→ Exercise prompt
Copy the lines below exactly. Start at the first and finish with the line containing "The predicted pose".

Records excerpted from a collection:
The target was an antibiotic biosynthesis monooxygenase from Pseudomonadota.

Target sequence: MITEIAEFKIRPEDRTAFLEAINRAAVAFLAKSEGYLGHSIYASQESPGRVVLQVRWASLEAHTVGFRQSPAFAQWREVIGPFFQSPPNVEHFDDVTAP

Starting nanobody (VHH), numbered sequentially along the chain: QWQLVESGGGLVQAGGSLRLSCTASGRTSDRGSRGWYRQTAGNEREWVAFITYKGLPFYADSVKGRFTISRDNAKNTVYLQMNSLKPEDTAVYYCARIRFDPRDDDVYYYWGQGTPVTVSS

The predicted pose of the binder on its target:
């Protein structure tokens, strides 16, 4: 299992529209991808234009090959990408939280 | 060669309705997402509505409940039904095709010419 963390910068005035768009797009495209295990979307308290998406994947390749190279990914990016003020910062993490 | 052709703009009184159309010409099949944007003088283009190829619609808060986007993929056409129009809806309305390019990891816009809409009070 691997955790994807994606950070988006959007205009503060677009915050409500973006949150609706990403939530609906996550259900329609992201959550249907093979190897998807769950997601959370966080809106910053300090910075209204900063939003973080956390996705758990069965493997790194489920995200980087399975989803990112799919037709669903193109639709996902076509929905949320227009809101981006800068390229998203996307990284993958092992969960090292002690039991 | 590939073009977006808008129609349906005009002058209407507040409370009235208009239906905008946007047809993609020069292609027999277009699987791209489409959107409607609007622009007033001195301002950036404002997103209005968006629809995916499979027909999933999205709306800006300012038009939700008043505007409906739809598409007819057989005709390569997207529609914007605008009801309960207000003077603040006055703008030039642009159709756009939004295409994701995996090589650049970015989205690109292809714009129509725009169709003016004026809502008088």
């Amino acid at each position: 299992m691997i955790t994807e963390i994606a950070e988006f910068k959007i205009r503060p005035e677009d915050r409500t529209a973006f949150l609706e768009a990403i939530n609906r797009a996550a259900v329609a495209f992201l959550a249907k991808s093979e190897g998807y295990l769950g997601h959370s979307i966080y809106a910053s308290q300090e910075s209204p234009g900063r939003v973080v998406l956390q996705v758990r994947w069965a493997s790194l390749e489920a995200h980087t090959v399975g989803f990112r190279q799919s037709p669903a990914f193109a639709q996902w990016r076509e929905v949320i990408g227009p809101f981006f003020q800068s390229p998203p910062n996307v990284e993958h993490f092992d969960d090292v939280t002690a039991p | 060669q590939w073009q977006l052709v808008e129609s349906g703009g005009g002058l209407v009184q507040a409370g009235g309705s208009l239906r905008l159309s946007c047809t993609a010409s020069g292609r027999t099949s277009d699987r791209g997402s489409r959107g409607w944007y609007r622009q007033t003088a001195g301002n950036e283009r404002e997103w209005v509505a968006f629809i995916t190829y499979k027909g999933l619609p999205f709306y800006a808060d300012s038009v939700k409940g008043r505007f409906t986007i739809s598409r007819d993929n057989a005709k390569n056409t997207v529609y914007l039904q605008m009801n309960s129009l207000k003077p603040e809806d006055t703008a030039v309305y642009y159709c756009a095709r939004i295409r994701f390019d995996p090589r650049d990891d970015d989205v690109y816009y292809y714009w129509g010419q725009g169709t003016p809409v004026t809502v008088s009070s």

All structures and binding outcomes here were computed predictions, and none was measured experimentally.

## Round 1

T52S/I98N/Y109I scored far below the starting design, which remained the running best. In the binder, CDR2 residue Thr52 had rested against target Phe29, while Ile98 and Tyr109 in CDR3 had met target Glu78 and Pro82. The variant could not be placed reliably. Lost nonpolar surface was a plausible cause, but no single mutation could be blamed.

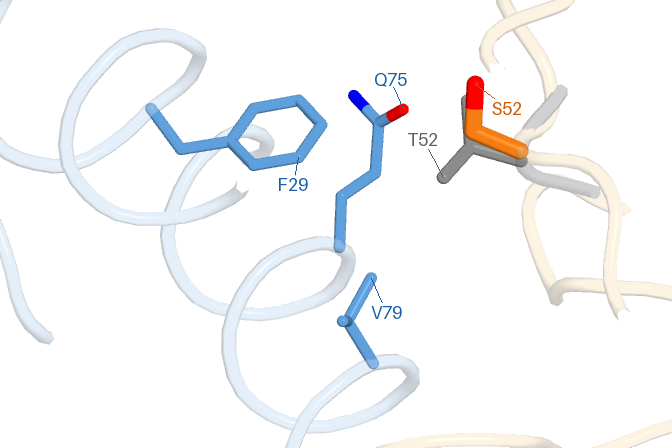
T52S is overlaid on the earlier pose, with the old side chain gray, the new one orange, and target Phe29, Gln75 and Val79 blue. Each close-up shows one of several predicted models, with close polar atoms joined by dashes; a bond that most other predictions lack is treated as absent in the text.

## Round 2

→ Final answer
The target was an antibiotic biosynthesis monooxygenase from Pseudomonadota.

Target sequence: MITEIAEFKIRPEDRTAFLEAINRAAVAFLAKSEGYLGHSIYASQESPGRVVLQVRWASLEAHTVGFRQSPAFAQWREVIGPFFQSPPNVEHFDDVTAP

Starting nanobody (VHH), numbered sequentially along the chain: QWQLVESGGGLVQAGGSLRLSCTASGRTSDRGSRGWYRQTAGNEREWVAFITYKGLPFYADSVKGRFTISRDNAKNTVYLQMNSLKPEDTAVYYCARIRFDPRDDDVYYYWGQGTPVTVSS

The predicted pose of the binder on its target:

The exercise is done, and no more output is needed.